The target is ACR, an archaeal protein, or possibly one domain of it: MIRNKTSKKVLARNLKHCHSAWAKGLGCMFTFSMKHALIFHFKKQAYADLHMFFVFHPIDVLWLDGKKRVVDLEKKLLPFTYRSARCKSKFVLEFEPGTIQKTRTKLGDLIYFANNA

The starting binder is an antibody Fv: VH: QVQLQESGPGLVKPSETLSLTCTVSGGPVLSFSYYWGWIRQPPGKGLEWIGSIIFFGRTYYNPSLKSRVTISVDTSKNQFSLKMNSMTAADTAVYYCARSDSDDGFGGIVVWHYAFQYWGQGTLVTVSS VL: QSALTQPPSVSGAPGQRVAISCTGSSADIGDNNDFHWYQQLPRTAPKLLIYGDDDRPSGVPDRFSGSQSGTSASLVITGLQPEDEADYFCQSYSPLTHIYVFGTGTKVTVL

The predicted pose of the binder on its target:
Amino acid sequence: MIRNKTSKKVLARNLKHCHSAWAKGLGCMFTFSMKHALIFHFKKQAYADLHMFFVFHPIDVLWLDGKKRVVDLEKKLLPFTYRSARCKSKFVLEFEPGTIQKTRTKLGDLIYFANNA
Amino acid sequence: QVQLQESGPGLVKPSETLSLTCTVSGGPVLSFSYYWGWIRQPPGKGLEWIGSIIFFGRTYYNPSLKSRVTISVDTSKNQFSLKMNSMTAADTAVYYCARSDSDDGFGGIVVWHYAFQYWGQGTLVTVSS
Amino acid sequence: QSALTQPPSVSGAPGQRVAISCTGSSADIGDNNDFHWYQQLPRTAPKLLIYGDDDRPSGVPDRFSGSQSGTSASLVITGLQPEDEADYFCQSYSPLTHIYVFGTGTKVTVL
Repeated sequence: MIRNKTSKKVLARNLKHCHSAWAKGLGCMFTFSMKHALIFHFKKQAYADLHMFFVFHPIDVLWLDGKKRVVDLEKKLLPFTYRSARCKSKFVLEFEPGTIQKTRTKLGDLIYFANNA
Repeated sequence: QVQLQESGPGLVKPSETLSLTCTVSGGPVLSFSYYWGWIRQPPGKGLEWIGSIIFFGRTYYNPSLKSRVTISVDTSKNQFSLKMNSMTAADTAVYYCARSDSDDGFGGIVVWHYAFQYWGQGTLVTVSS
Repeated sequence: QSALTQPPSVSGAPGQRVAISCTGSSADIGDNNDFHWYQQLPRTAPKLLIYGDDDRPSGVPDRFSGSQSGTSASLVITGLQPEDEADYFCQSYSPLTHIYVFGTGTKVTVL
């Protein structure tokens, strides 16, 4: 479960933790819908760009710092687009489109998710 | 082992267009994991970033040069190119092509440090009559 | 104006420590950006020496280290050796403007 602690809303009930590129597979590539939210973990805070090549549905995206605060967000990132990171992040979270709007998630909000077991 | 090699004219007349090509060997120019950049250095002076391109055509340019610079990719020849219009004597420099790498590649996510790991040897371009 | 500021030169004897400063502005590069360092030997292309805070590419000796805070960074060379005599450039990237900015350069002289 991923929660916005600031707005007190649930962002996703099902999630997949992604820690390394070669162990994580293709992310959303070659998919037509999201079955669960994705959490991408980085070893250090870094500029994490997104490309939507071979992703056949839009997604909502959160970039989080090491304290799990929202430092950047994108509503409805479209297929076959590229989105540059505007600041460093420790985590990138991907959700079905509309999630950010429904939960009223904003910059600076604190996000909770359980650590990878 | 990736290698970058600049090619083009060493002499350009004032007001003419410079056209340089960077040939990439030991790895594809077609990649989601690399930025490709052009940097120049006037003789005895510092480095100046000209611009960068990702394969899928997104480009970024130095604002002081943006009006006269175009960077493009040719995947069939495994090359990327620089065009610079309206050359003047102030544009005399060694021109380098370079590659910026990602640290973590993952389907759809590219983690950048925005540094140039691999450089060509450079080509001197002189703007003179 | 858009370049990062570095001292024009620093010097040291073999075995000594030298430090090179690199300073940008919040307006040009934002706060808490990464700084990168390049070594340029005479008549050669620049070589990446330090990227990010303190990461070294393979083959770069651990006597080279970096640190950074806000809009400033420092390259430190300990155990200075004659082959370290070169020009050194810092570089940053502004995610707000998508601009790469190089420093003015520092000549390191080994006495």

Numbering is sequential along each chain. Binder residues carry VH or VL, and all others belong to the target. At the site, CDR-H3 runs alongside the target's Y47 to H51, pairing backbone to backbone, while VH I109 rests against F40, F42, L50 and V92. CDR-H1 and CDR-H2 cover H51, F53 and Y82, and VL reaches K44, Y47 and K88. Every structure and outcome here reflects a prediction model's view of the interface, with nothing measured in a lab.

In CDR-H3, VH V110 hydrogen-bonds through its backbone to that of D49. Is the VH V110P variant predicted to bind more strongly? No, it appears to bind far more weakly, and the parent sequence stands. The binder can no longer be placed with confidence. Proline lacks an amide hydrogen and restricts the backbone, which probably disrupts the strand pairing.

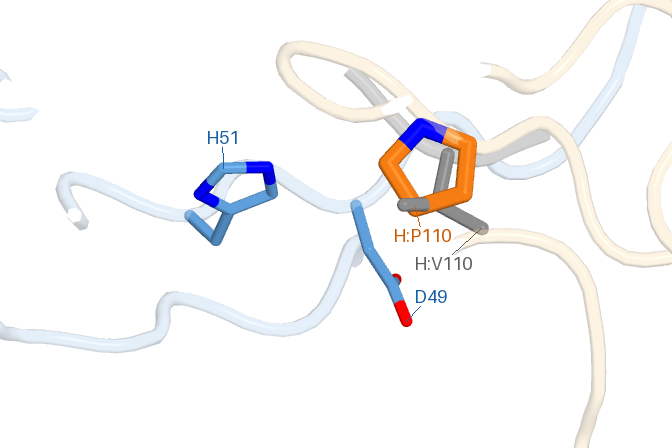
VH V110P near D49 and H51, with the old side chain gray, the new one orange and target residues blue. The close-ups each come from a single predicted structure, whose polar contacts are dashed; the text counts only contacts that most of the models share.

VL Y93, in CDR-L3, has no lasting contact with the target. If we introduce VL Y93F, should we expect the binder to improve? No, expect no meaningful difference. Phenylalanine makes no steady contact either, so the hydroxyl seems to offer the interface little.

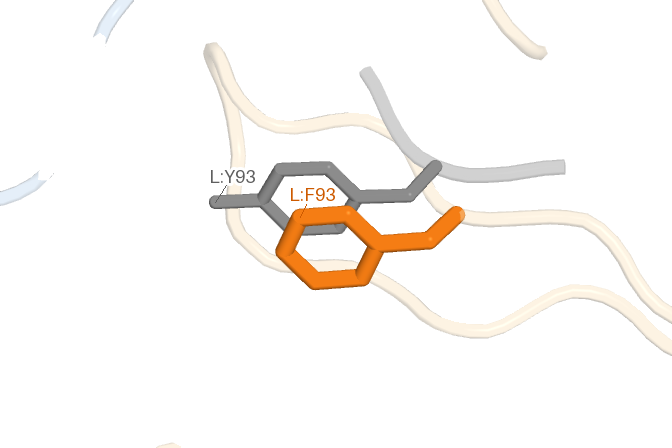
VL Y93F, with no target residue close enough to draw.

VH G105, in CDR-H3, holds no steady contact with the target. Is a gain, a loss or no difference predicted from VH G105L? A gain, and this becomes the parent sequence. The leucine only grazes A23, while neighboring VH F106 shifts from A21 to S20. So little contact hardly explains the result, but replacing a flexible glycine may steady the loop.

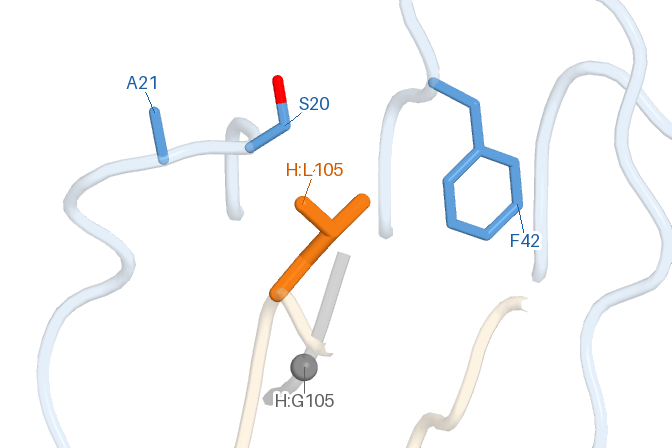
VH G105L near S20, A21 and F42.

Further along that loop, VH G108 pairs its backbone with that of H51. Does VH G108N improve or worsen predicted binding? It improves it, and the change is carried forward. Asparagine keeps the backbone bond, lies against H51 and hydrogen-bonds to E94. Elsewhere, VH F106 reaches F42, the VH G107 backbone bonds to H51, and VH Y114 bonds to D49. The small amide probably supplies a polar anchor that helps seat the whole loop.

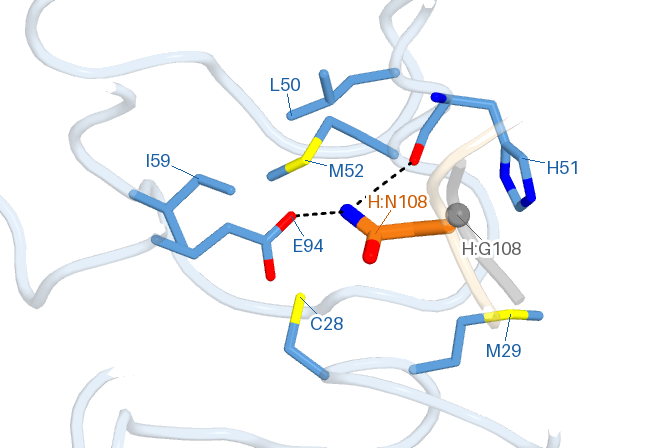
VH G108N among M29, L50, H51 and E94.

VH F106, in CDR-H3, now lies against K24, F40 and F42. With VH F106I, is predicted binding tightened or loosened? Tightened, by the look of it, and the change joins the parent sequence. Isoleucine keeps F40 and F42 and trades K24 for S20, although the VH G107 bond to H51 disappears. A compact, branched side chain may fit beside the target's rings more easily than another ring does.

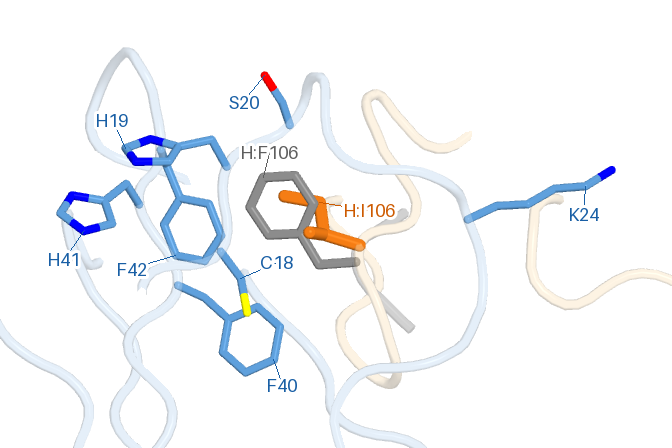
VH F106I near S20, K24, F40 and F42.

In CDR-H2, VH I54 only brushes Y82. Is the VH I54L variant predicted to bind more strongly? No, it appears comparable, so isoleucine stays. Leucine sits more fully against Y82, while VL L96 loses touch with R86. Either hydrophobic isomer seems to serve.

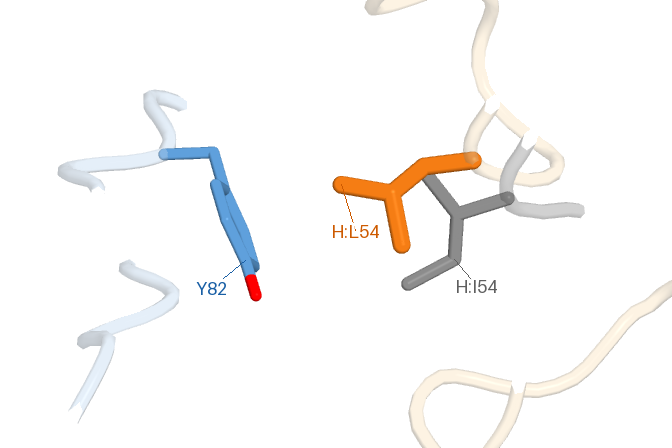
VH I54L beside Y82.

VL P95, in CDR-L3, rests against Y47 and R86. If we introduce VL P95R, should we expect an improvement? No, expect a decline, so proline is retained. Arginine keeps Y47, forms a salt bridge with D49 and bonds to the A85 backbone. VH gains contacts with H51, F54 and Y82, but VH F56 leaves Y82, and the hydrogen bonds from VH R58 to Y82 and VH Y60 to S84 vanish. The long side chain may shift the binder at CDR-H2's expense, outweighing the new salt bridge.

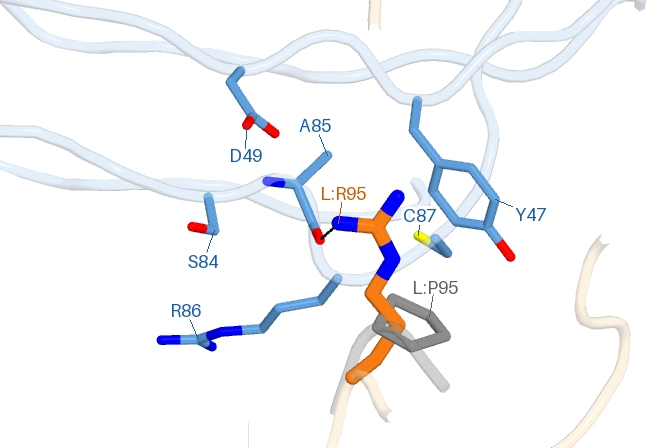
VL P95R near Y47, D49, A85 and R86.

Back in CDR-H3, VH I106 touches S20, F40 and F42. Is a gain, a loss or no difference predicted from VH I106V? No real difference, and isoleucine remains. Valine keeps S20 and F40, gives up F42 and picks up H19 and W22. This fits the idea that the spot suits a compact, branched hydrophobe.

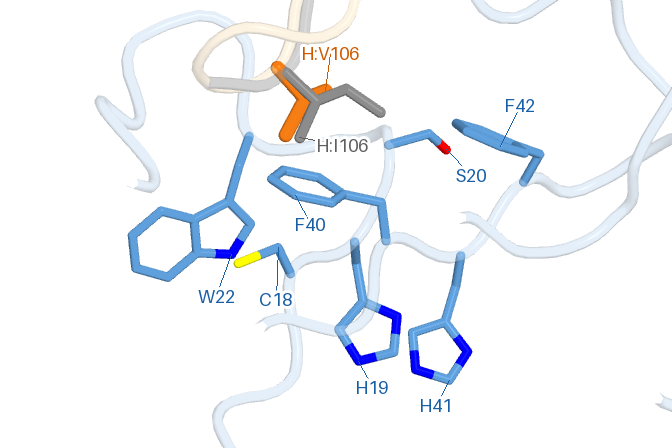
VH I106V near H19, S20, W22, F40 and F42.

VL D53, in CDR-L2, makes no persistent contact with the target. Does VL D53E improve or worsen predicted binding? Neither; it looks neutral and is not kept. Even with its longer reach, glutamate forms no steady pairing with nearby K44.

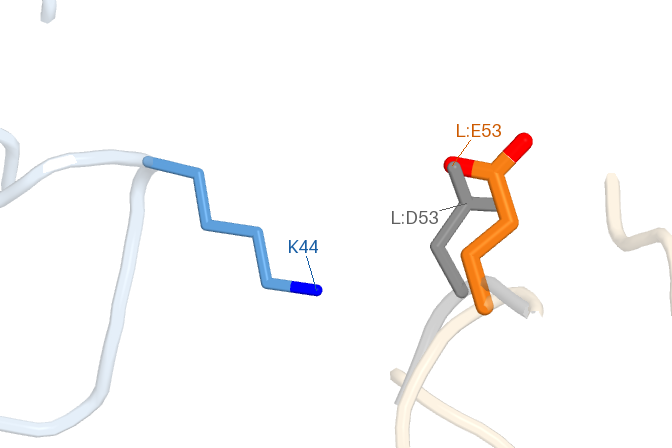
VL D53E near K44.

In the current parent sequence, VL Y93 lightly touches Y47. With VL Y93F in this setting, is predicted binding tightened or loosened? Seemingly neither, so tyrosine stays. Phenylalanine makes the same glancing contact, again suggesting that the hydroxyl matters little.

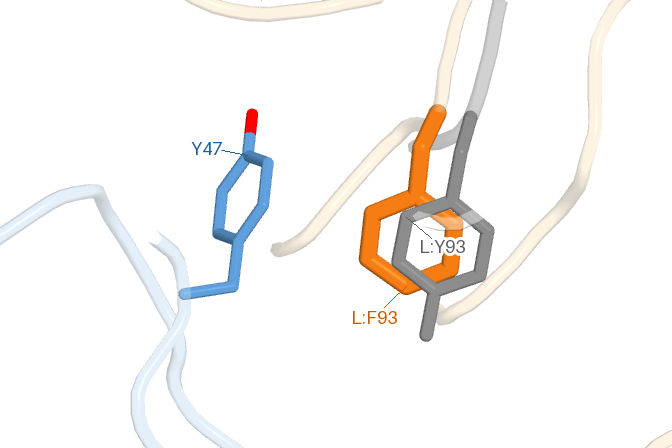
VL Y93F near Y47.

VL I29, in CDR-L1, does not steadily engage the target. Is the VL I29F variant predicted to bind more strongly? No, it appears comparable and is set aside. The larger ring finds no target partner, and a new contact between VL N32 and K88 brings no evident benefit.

## Task brief
Only one stretch of the entries above is needed: the lines from the one containing "VH F106, in" through the one containing "VL P95R near Y47, D49, A85 and R86.". Copy it exactly, without the pictures.

## Result
VH F106, in CDR-H3, now lies against K24, F40 and F42. With VH F106I, is predicted binding tightened or loosened? Tightened, by the look of it, and the change joins the parent sequence. Isoleucine keeps F40 and F42 and trades K24 for S20, although the VH G107 bond to H51 disappears. A compact, branched side chain may fit beside the target's rings more easily than another ring does.

VH F106I near S20, K24, F40 and F42.

In CDR-H2, VH I54 only brushes Y82. Is the VH I54L variant predicted to bind more strongly? No, it appears comparable, so isoleucine stays. Leucine sits more fully against Y82, while VL L96 loses touch with R86. Either hydrophobic isomer seems to serve.

VH I54L beside Y82.

VL P95, in CDR-L3, rests against Y47 and R86. If we introduce VL P95R, should we expect an improvement? No, expect a decline, so proline is retained. Arginine keeps Y47, forms a salt bridge with D49 and bonds to the A85 backbone. VH gains contacts with H51, F54 and Y82, but VH F56 leaves Y82, and the hydrogen bonds from VH R58 to Y82 and VH Y60 to S84 vanish. The long side chain may shift the binder at CDR-H2's expense, outweighing the new salt bridge.

VL P95R near Y47, D49, A85 and R86.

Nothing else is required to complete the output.